Guitarpima
I gave Bitflipper's track a go as well. Here's what I came up with. I used HMB to master this. I would be interested in anything, good or bad, anyone has to say.
BTW Bit. Excellent bit of tunage there. This could easily translate into a Reggae song. The only thing I didn't like was the hand claps. I thought they could either be eliminated or set off to the side and rolled the bottom off a bit more plus a touch of reverb.
Cool, I finally get to hear the magical Harrison MixBus. Sounds good. Louder than mine - I'm guessing you used a bus compressor, judging from the compressed dynamics - but still in the sweet range (IMO) and conservative peaks. These images show how you get more loudness without actually changing the average RMS (at the obvious cost of reduced micro-dynamics):

I also hear a little additional brightness. Can I assume that some of that can be attributed to the console emulator? Sounds like you also gave the very low end a little boost.
One thing I've picked out to listen to in comparing these masters is the quiet organ and subsequent build-up to the crescendo at the end. Pulling up overall loudness can have the effect of diluting the impact of such risers because the quiet part's less quiet and the loud part maxes out too soon.

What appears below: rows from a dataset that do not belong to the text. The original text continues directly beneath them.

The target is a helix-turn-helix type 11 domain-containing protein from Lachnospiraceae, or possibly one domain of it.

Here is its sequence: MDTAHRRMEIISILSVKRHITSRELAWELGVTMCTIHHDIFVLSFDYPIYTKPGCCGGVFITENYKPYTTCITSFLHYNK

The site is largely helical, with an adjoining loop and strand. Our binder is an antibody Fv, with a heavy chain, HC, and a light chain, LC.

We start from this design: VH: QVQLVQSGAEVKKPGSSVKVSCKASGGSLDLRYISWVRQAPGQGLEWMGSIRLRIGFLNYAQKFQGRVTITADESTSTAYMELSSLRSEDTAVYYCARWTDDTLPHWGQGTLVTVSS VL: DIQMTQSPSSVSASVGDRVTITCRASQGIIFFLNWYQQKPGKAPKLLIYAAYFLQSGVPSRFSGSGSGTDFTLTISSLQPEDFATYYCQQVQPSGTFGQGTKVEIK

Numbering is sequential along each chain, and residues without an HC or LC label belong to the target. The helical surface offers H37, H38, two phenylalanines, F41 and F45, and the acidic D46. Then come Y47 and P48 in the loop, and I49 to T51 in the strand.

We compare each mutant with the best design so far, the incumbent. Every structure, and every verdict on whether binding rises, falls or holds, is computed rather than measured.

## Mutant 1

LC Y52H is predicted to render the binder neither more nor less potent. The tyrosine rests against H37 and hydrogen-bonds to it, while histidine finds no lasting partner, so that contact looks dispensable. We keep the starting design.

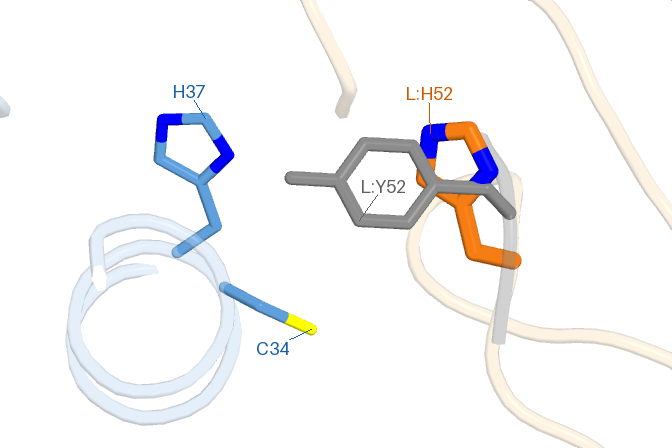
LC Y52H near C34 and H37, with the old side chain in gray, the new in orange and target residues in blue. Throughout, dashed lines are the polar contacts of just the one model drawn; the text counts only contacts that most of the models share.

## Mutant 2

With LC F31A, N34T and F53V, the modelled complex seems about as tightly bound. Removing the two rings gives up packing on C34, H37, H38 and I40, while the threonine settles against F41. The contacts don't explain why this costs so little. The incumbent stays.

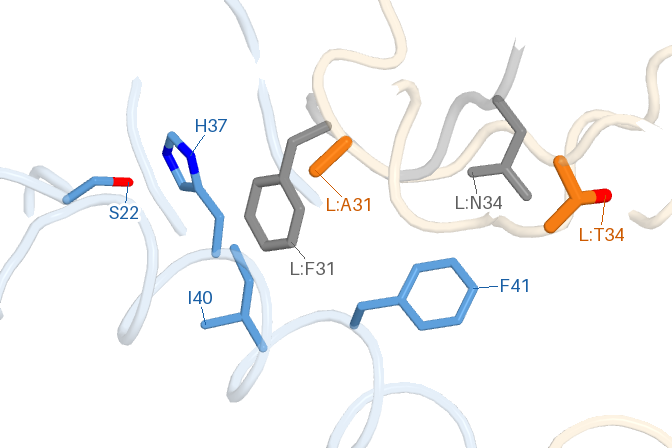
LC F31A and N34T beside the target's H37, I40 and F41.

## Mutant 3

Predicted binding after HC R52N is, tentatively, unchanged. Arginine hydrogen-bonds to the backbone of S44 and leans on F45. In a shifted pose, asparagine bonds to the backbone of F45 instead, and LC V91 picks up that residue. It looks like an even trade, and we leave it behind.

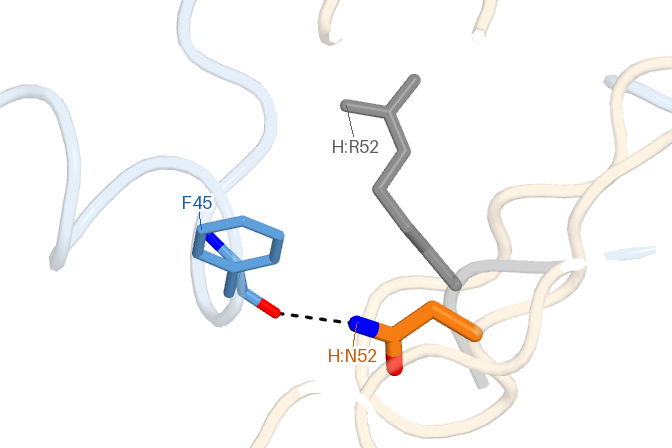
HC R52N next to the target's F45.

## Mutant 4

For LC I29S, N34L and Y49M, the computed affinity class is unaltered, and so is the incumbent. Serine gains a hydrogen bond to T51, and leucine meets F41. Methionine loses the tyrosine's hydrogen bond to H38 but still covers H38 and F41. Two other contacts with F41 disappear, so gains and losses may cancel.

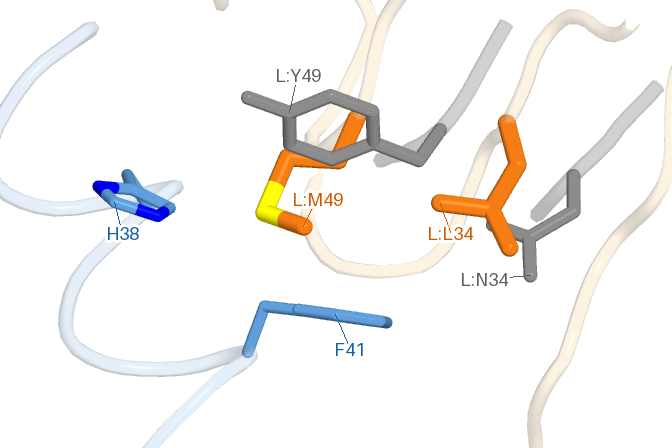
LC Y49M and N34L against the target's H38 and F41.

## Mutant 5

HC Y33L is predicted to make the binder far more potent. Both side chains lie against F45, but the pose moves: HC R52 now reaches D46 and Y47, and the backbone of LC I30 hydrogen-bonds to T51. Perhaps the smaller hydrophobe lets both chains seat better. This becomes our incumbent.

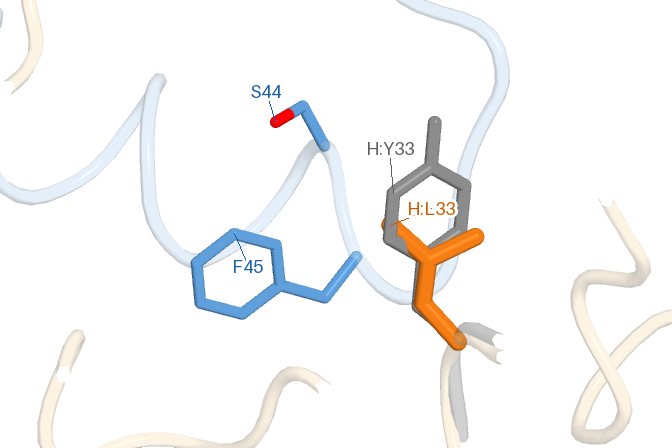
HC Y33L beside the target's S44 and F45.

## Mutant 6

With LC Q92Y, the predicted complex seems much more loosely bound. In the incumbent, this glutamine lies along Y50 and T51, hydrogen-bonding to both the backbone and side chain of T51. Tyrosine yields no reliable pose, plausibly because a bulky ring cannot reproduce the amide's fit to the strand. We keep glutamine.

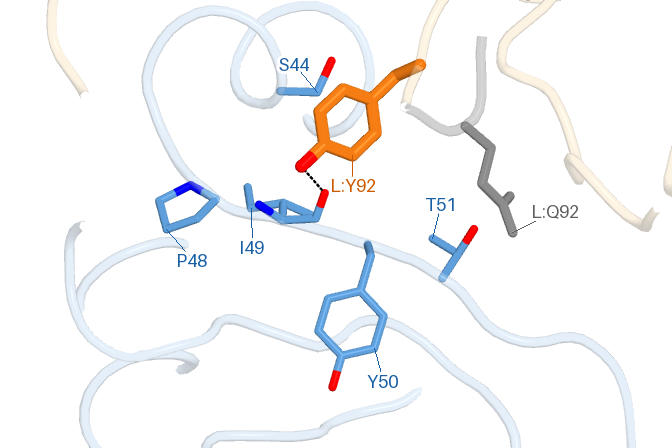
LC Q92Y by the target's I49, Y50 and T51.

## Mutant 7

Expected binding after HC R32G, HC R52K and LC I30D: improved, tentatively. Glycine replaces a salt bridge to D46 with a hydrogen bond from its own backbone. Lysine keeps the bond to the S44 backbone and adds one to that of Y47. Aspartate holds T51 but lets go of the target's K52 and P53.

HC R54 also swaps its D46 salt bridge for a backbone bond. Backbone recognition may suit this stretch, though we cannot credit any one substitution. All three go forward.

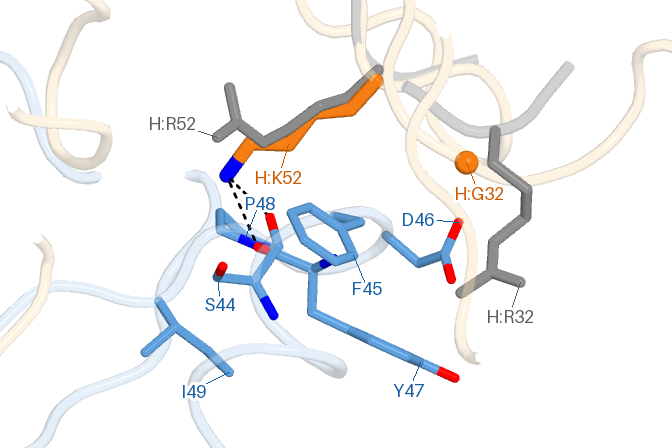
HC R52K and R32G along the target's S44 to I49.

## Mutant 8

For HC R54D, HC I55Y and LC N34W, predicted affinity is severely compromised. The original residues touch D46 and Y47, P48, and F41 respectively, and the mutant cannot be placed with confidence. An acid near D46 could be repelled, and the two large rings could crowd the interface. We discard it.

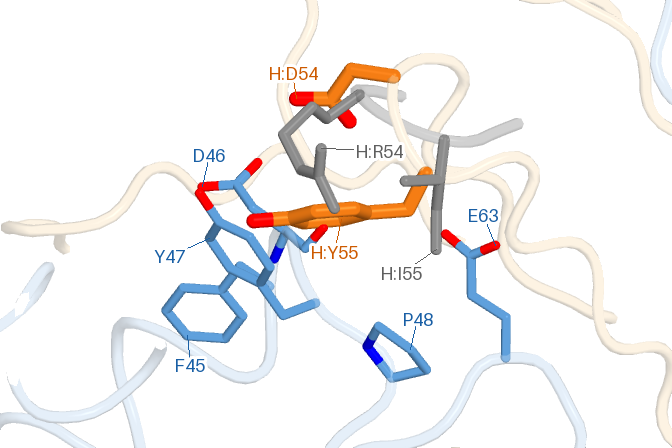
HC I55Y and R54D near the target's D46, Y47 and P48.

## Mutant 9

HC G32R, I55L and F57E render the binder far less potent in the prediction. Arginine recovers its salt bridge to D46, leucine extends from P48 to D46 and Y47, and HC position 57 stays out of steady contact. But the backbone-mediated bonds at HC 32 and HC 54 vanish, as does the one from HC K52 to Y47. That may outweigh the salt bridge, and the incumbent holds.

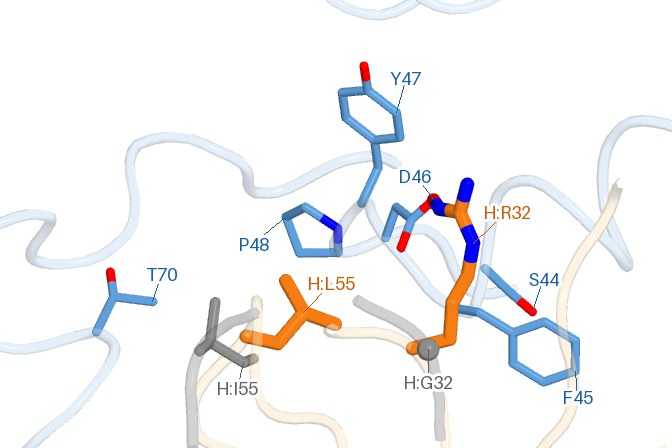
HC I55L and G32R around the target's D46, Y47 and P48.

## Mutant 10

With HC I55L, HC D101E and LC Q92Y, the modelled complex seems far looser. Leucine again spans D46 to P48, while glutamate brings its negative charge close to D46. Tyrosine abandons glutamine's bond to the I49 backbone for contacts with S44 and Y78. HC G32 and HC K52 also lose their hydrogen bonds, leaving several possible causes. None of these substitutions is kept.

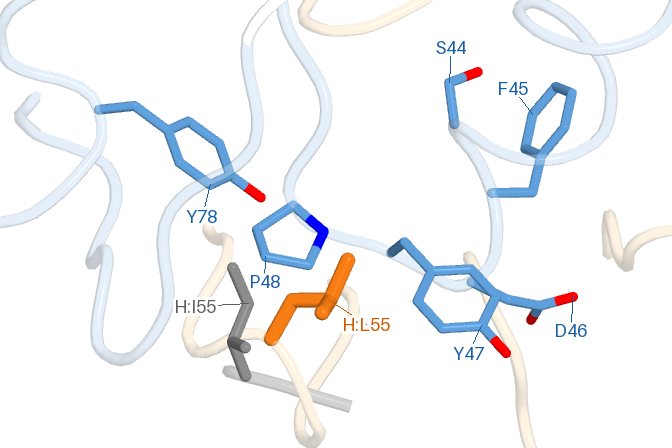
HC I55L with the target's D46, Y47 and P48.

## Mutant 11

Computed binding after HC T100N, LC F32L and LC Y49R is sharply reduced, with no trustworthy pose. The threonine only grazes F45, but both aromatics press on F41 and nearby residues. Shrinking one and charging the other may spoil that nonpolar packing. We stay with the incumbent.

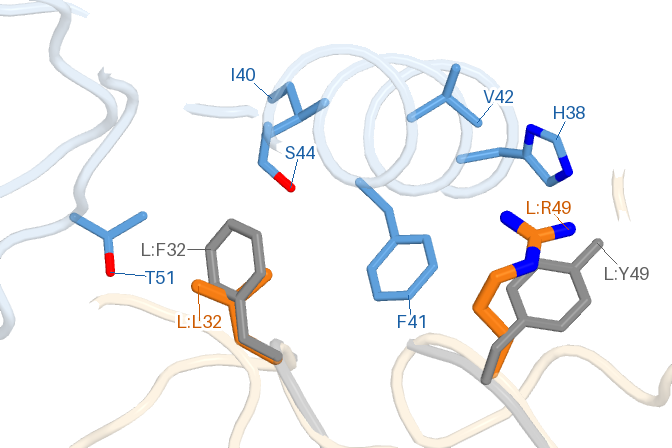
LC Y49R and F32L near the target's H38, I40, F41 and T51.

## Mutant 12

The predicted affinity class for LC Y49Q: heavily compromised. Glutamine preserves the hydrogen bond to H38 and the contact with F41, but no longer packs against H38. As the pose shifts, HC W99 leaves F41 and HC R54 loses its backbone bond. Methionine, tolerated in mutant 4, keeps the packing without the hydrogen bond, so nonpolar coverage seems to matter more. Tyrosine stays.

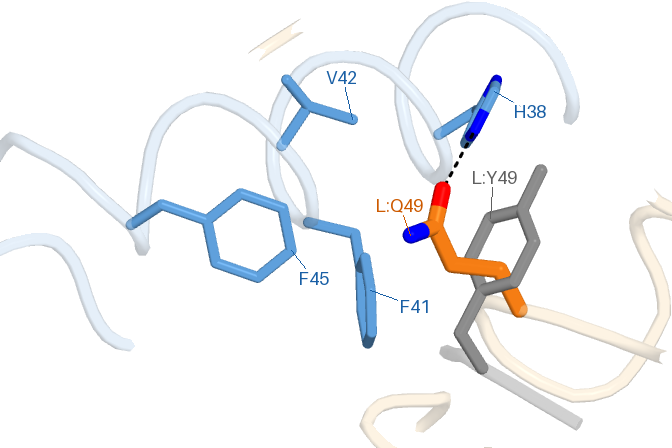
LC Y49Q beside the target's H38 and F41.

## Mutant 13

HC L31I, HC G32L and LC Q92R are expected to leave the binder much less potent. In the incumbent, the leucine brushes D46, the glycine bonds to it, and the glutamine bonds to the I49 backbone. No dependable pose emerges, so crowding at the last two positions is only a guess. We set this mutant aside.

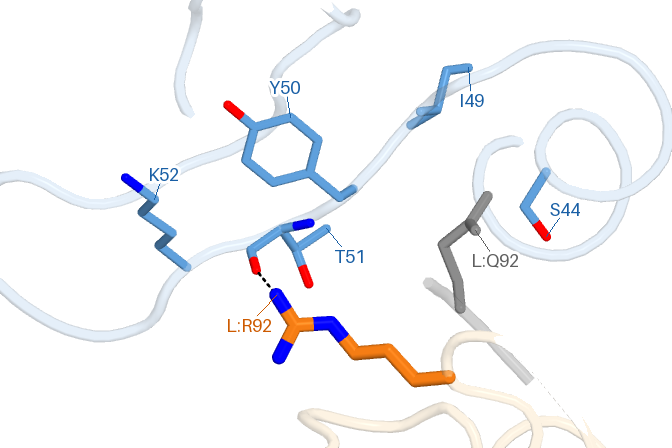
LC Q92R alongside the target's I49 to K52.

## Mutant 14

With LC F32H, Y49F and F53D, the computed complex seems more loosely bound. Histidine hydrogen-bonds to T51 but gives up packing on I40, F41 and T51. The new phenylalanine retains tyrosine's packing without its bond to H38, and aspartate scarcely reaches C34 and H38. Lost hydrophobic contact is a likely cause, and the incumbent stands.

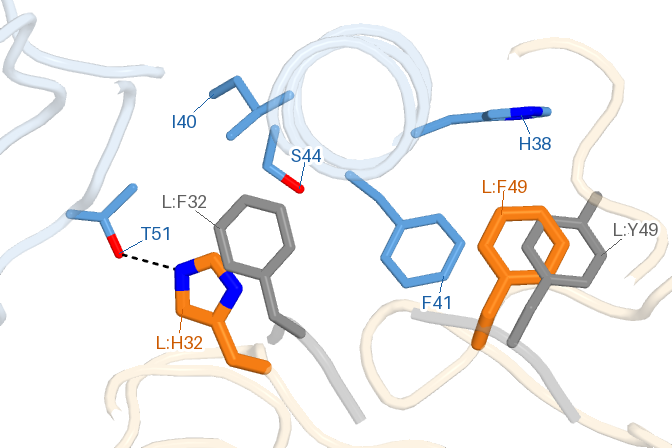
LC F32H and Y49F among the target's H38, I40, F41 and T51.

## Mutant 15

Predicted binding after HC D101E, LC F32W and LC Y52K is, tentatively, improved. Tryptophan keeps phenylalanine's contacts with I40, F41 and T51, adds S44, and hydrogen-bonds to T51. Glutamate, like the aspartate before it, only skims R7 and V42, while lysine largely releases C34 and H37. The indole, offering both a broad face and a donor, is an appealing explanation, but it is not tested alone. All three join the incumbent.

Yours preserved that dynamic well, I think.
Interesting comment about the handclaps. Yeah, they're cheesy (TTS-1) but I'd mixed them low and in time with the snare with the intention of adding texture to the snare rather than being identifiable as handclaps. I'd even forgotten they were in there. When you mentioned them my first thought was "wait a minute...there are
handclaps in there?" and had to go look at the project.

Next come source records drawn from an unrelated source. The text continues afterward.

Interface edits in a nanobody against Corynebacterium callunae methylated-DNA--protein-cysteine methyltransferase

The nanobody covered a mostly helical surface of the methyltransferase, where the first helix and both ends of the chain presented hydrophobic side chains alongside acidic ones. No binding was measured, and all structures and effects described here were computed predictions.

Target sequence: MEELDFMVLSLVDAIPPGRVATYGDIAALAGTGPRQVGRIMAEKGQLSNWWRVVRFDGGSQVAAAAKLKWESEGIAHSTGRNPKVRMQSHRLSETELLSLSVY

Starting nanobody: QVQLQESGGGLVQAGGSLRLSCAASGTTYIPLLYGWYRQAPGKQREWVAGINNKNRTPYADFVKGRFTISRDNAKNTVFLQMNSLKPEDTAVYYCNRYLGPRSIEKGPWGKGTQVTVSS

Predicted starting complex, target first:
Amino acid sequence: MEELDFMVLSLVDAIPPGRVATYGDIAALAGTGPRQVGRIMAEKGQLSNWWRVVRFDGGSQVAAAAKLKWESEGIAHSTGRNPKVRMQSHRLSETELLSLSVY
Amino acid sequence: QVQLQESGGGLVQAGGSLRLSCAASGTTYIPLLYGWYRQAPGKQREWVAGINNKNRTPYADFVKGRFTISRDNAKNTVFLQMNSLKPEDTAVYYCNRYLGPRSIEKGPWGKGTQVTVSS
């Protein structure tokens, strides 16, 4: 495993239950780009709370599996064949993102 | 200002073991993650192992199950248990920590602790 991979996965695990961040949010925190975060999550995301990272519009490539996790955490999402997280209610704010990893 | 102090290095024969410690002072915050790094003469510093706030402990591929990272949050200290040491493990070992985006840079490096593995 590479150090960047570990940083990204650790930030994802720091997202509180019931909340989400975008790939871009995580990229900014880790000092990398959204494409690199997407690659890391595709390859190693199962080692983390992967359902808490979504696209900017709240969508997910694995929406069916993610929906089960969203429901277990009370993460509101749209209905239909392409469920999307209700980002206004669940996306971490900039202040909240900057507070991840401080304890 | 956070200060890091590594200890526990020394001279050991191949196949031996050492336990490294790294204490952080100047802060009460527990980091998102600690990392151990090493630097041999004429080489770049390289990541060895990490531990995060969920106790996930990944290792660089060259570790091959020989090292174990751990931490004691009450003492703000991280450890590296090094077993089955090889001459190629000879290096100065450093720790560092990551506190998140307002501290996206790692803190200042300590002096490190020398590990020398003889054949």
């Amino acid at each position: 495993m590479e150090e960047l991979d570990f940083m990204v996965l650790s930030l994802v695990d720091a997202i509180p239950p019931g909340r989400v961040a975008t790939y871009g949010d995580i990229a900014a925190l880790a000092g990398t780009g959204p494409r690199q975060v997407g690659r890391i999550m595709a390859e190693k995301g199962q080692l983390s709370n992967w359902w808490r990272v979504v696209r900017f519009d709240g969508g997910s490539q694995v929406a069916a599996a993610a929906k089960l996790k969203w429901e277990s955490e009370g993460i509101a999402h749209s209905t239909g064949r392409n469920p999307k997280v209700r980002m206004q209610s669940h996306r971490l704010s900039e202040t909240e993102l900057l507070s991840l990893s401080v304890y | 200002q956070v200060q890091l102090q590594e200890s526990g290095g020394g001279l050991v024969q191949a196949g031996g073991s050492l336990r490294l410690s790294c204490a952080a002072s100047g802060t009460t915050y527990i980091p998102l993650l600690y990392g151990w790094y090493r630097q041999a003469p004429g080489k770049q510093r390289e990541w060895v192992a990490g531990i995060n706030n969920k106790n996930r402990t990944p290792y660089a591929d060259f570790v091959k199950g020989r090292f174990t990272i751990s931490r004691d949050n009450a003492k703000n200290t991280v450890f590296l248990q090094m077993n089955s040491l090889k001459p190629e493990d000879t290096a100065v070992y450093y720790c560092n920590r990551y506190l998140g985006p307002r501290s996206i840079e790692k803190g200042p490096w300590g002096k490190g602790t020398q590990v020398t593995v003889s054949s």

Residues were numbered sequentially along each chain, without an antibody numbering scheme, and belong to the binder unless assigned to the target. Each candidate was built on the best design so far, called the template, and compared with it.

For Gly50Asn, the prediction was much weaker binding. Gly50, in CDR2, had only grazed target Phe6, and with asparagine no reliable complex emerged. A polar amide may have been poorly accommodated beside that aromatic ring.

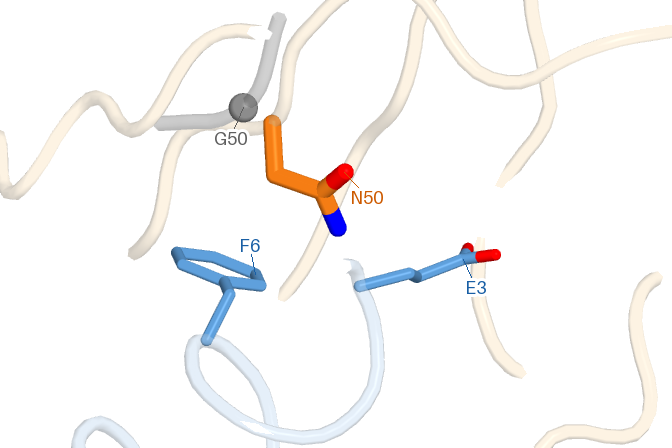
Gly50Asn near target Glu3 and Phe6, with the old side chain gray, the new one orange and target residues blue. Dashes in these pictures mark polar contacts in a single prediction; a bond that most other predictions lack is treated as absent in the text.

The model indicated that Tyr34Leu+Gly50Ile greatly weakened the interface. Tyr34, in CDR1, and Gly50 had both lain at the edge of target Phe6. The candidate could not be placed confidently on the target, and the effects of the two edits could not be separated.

But since nearly all of the remasters have involved boosting the upper-mids, and the handclaps already had a 4 KHz boost on them, they have consequently become more audible than in the original. To the point where, like you, I no longer like them so much because instead of reinforcing the snare they now stand out on their own. And I absolutely
hate that tired old Roland fake-handclap sound!
The lesson here is that mastering choices can (and usually do) alter the mix. I think it's a good argument for mixing into a mastering chain even if you don't intend on doing the final mastering yourself.
BTW, at 3:47 those same handclaps are heard in reverse, which I thought was a cool effect.